During the course of about two decades of (pre)clinical research with tumor-targeted SPECT tracers several reasons for potential failures of SPECT imaging agents could be identified (Table 7.4). Based on the data obtained with nuclear imaging agents that initially failed, new strategies to optimize the design and utility of SPECT tracers are currently being developed.

Table 7.4 Potential reasons for failure of tumor-targeted nuclear imaging

10 Summary and Conclusion

A variety of approaches for the design and improvement of SPECT tracers have been discussed herein. Each class of targeting agents, antibodies, peptides, and non-peptide-based small-molecules such as vitamins has its pros and cons for application in diagnostic nuclear medicine. In principle, it would be ideal to use SPECT tracers that accumulate specifically in malignancies and that are rapidly cleared via kidneys allowing high tumor-to-background contrast of radioactivity already short after administration. Such optimal characteristics are, however, not always easy to achieve.

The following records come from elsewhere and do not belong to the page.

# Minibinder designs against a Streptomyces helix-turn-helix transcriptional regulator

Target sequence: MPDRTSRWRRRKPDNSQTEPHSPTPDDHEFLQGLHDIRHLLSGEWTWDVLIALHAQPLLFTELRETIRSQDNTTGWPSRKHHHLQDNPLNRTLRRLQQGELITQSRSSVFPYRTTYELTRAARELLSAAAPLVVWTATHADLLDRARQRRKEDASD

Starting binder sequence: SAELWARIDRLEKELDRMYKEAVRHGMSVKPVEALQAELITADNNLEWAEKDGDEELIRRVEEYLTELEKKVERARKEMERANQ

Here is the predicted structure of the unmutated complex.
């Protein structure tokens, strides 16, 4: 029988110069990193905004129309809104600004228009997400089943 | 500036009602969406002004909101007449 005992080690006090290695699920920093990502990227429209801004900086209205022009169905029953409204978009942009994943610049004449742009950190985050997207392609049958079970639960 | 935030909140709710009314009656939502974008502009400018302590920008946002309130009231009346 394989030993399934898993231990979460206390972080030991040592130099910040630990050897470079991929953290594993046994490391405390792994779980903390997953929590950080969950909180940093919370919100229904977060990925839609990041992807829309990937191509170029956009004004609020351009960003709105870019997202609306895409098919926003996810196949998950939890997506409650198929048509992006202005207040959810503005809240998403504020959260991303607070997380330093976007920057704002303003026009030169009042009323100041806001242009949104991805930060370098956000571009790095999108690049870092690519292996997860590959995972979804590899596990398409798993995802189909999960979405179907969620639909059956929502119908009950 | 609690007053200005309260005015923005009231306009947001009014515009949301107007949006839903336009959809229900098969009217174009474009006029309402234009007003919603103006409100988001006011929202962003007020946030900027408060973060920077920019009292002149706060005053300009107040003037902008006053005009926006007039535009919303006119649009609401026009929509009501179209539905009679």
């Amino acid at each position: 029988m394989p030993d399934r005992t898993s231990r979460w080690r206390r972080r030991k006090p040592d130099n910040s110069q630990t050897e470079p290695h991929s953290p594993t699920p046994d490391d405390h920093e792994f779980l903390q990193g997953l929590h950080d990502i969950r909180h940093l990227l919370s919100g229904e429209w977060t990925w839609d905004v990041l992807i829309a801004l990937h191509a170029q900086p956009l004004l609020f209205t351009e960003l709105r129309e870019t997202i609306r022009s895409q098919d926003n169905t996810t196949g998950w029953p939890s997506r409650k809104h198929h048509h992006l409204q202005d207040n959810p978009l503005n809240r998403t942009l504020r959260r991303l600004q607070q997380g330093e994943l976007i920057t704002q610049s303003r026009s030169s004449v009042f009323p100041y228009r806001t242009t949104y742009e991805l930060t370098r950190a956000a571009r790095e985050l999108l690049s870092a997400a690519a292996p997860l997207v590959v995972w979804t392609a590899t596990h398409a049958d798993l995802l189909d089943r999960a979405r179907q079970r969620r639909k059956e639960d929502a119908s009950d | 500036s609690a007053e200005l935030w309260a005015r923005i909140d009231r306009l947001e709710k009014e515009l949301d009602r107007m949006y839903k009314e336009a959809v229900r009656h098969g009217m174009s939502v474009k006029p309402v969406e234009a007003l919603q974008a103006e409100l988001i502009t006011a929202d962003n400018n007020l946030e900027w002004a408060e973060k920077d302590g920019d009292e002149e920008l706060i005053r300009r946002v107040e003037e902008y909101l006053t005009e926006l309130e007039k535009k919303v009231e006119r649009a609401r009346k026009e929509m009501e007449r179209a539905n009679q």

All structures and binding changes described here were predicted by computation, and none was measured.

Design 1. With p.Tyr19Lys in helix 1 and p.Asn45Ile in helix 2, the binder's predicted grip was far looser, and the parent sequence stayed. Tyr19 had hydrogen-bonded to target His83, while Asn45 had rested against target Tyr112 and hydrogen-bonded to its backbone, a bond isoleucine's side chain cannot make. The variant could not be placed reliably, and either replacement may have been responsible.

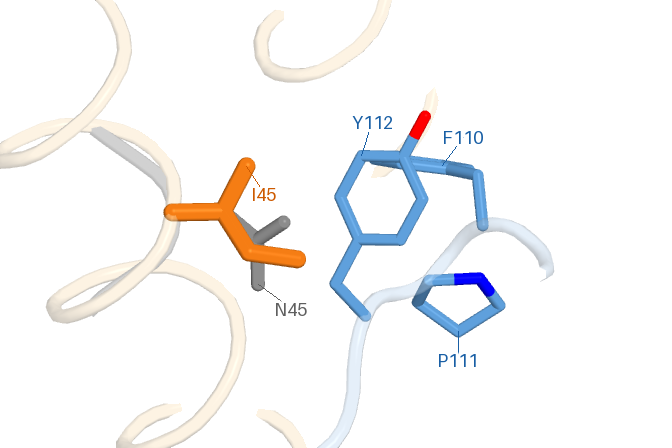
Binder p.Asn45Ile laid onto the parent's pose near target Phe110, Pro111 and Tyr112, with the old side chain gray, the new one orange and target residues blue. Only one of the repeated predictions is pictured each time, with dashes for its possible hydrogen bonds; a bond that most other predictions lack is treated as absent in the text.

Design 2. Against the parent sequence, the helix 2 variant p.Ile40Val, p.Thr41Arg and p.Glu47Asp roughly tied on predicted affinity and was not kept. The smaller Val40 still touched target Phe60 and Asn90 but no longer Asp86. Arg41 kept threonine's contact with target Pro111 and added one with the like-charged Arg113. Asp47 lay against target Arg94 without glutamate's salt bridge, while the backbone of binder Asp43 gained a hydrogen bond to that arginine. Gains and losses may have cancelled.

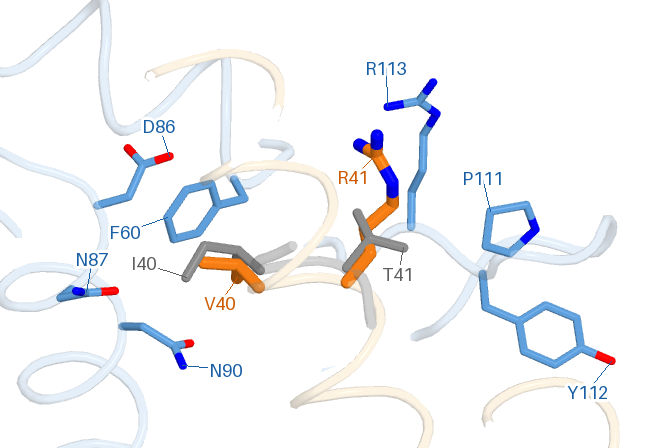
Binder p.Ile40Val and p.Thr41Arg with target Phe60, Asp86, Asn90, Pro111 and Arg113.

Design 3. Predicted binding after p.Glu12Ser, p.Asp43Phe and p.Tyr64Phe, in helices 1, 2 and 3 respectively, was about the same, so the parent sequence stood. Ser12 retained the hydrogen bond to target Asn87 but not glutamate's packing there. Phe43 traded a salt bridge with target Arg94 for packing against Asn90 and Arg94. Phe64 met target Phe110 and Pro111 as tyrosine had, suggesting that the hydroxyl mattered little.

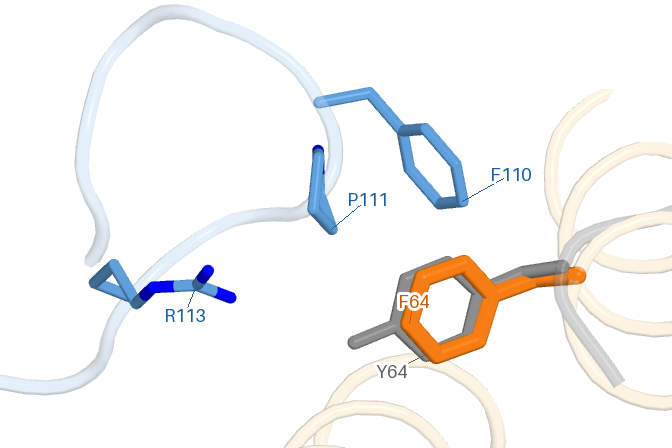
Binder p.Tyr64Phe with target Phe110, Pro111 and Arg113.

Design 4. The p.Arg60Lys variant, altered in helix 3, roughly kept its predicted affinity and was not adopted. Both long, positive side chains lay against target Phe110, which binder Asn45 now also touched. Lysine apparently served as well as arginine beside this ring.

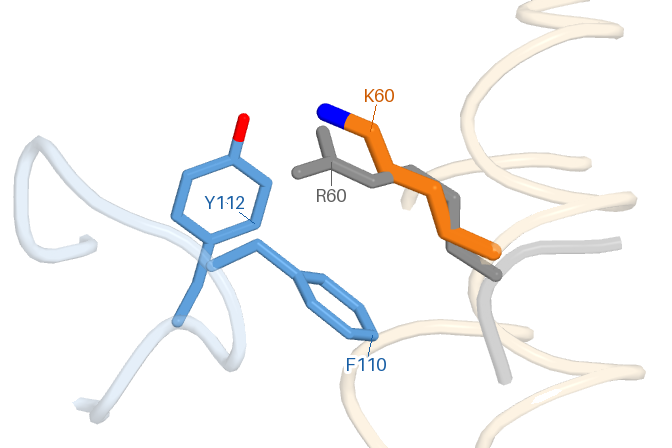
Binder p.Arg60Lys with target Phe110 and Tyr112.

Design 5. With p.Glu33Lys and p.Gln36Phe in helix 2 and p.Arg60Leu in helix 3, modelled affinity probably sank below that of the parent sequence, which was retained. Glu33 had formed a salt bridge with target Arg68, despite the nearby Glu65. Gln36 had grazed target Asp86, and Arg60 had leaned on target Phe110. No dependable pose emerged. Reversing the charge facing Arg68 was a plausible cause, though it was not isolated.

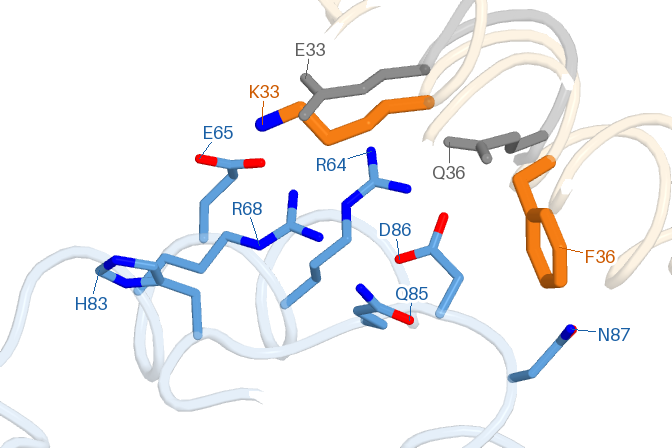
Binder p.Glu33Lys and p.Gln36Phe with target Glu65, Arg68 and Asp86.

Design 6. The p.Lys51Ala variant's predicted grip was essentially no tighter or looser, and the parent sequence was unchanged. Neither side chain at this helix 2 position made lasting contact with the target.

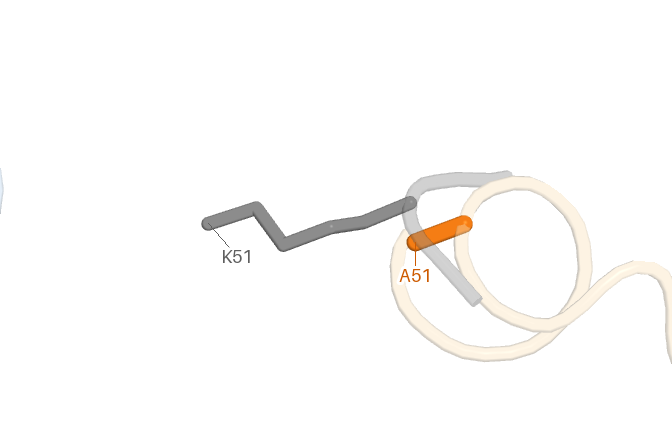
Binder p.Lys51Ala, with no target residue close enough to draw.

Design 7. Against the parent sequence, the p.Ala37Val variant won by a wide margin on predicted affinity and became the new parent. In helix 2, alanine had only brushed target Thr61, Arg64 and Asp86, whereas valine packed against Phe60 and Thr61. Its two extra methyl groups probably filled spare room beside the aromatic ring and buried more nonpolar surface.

The recent observation that somatostatin and bombesin analog antagonists provide superior characteristics over agonists with regard to their tumor accumulation is an unexpected finding that is not yet completely understood. Using oligomeric ligands to improve binding and targeting properties of radiolabeled peptides over their monomeric counterparts appears to be a more rational design that could be successfully proven, for example, with RGD-based analogs. Recently, vitamin-based radio imaging agents have been developed that are selectively accumulated in tumor cells. In the case of vitamin B12, analogs with abolished binding to the ubiquitous protein transcobalalmin II showed a reduced uptake in non-targeted tissues. In the case of FR-targeting, it was the combined application with the antifolate pemetrexed that led to an improved tumor selectively of folic acid-based radioconjugates while undesired uptake in FR-positive kidneys could be reduced. Targeting of intracellular tumor markers such as the enzymes hexokinase or human thymidine kinase 1 turned out to be a more problematic strategy for SPECT tracers, particularly those that are based on radiometals, compared to the targeting of cell surface-exposed tumor markers. The necessity of the targeting agent to permeate cancer cell membranes via carrier systems or passive diffusion to reach intracellular targets could be a hindrance for a proper function of the targeting system in particular if the radioconjugate is composed of a bulky radiometal complex.

Finally, it has to be critically acknowledged that only a small selection of examples for tracer designs could be included in this chapter. The immense opportunities for the design of radiopharmaceuticals and the enormous potential it provides for future development of new and improved SPECT tracers holds great promise for early clinical application of novel imaging agents in oncology.